Records excerpted from a collection:
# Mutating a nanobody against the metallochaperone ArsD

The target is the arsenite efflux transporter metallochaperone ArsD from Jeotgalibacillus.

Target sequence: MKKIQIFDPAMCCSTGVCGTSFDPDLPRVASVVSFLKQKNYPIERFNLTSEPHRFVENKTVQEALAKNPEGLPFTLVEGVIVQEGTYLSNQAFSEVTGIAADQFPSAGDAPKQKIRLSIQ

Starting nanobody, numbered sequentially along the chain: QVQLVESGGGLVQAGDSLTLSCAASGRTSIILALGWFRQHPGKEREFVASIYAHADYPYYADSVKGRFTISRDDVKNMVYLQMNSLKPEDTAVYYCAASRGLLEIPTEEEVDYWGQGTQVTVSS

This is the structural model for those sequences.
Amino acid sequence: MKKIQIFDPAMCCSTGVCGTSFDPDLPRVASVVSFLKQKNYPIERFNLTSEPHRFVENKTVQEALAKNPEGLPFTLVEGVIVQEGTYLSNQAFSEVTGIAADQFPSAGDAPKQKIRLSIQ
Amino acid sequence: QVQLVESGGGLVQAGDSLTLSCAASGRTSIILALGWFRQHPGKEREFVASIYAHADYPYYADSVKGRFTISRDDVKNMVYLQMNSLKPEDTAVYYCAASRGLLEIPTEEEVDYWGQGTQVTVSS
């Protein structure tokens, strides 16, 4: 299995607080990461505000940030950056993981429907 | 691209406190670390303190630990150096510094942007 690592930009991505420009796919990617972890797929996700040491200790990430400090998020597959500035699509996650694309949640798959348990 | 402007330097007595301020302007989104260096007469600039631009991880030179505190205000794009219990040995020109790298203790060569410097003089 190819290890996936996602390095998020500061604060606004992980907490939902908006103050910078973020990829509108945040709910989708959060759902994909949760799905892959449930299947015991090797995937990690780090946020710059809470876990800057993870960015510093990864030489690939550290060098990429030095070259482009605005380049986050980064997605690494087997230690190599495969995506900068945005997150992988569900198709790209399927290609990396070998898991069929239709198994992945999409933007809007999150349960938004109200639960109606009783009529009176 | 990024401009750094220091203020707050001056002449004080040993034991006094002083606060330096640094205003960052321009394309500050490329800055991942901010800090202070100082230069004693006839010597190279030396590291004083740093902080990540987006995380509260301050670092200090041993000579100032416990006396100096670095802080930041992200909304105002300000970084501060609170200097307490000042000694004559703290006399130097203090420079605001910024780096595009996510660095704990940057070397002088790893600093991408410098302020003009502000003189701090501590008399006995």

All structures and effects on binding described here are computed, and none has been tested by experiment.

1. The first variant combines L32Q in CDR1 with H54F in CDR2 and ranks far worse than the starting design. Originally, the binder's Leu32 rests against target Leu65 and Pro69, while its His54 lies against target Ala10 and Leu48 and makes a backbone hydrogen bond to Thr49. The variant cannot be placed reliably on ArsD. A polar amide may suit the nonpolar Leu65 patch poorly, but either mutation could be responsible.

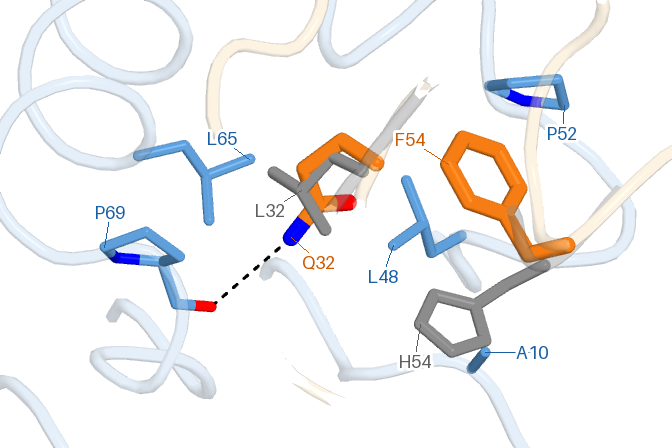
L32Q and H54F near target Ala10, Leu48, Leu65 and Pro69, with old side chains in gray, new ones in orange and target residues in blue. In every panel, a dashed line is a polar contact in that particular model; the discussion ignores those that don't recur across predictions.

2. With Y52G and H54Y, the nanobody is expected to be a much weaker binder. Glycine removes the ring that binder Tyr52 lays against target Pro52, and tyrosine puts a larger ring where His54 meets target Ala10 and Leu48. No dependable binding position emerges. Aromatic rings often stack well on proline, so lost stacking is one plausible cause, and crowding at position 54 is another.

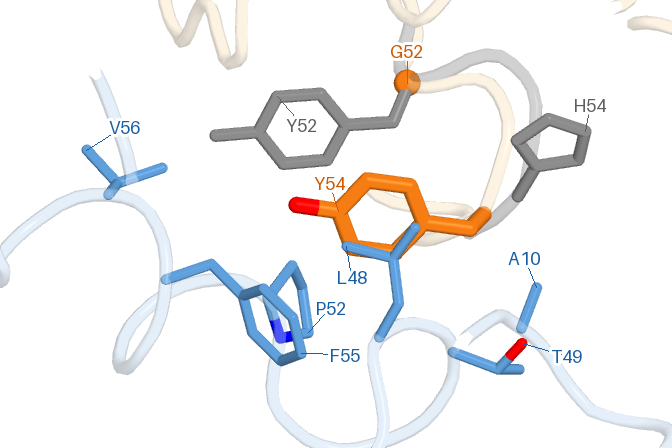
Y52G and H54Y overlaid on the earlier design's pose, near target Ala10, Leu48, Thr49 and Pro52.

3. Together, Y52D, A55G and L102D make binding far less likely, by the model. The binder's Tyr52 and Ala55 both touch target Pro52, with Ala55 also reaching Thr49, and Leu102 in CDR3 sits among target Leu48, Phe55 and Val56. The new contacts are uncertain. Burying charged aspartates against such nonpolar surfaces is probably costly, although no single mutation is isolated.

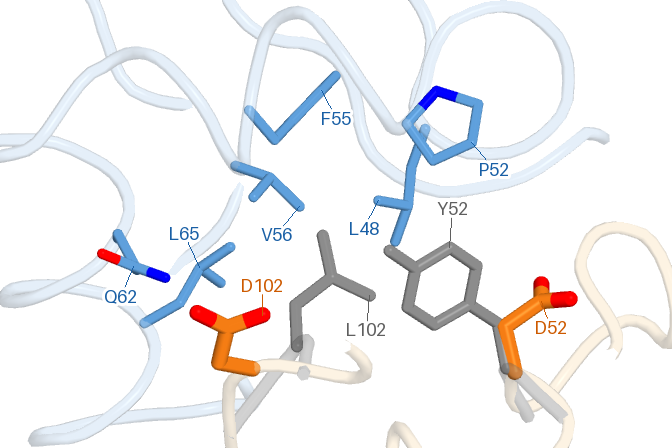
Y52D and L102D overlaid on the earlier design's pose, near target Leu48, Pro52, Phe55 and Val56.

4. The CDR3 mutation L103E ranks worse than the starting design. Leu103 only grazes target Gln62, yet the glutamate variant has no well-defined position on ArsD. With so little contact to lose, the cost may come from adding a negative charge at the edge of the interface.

**Required action**:
Each record needs to be reproduced exactly, and no image should be carried over.

**Answer to this problem**:
# Mutating a nanobody against the metallochaperone ArsD

The target is the arsenite efflux transporter metallochaperone ArsD from Jeotgalibacillus.

Target sequence: MKKIQIFDPAMCCSTGVCGTSFDPDLPRVASVVSFLKQKNYPIERFNLTSEPHRFVENKTVQEALAKNPEGLPFTLVEGVIVQEGTYLSNQAFSEVTGIAADQFPSAGDAPKQKIRLSIQ

Starting nanobody, numbered sequentially along the chain: QVQLVESGGGLVQAGDSLTLSCAASGRTSIILALGWFRQHPGKEREFVASIYAHADYPYYADSVKGRFTISRDDVKNMVYLQMNSLKPEDTAVYYCAASRGLLEIPTEEEVDYWGQGTQVTVSS

This is the structural model for those sequences.
Amino acid sequence: MKKIQIFDPAMCCSTGVCGTSFDPDLPRVASVVSFLKQKNYPIERFNLTSEPHRFVENKTVQEALAKNPEGLPFTLVEGVIVQEGTYLSNQAFSEVTGIAADQFPSAGDAPKQKIRLSIQ
Amino acid sequence: QVQLVESGGGLVQAGDSLTLSCAASGRTSIILALGWFRQHPGKEREFVASIYAHADYPYYADSVKGRFTISRDDVKNMVYLQMNSLKPEDTAVYYCAASRGLLEIPTEEEVDYWGQGTQVTVSS
């Protein structure tokens, strides 16, 4: 299995607080990461505000940030950056993981429907 | 691209406190670390303190630990150096510094942007 690592930009991505420009796919990617972890797929996700040491200790990430400090998020597959500035699509996650694309949640798959348990 | 402007330097007595301020302007989104260096007469600039631009991880030179505190205000794009219990040995020109790298203790060569410097003089 190819290890996936996602390095998020500061604060606004992980907490939902908006103050910078973020990829509108945040709910989708959060759902994909949760799905892959449930299947015991090797995937990690780090946020710059809470876990800057993870960015510093990864030489690939550290060098990429030095070259482009605005380049986050980064997605690494087997230690190599495969995506900068945005997150992988569900198709790209399927290609990396070998898991069929239709198994992945999409933007809007999150349960938004109200639960109606009783009529009176 | 990024401009750094220091203020707050001056002449004080040993034991006094002083606060330096640094205003960052321009394309500050490329800055991942901010800090202070100082230069004693006839010597190279030396590291004083740093902080990540987006995380509260301050670092200090041993000579100032416990006396100096670095802080930041992200909304105002300000970084501060609170200097307490000042000694004559703290006399130097203090420079605001910024780096595009996510660095704990940057070397002088790893600093991408410098302020003009502000003189701090501590008399006995």

All structures and effects on binding described here are computed, and none has been tested by experiment.

1. The first variant combines L32Q in CDR1 with H54F in CDR2 and ranks far worse than the starting design. Originally, the binder's Leu32 rests against target Leu65 and Pro69, while its His54 lies against target Ala10 and Leu48 and makes a backbone hydrogen bond to Thr49. The variant cannot be placed reliably on ArsD. A polar amide may suit the nonpolar Leu65 patch poorly, but either mutation could be responsible.

L32Q and H54F near target Ala10, Leu48, Leu65 and Pro69, with old side chains in gray, new ones in orange and target residues in blue. In every panel, a dashed line is a polar contact in that particular model; the discussion ignores those that don't recur across predictions.

2. With Y52G and H54Y, the nanobody is expected to be a much weaker binder. Glycine removes the ring that binder Tyr52 lays against target Pro52, and tyrosine puts a larger ring where His54 meets target Ala10 and Leu48. No dependable binding position emerges. Aromatic rings often stack well on proline, so lost stacking is one plausible cause, and crowding at position 54 is another.

Y52G and H54Y overlaid on the earlier design's pose, near target Ala10, Leu48, Thr49 and Pro52.

3. Together, Y52D, A55G and L102D make binding far less likely, by the model. The binder's Tyr52 and Ala55 both touch target Pro52, with Ala55 also reaching Thr49, and Leu102 in CDR3 sits among target Leu48, Phe55 and Val56. The new contacts are uncertain. Burying charged aspartates against such nonpolar surfaces is probably costly, although no single mutation is isolated.

Y52D and L102D overlaid on the earlier design's pose, near target Leu48, Pro52, Phe55 and Val56.

4. The CDR3 mutation L103E ranks worse than the starting design. Leu103 only grazes target Gln62, yet the glutamate variant has no well-defined position on ArsD. With so little contact to lose, the cost may come from adding a negative charge at the edge of the interface.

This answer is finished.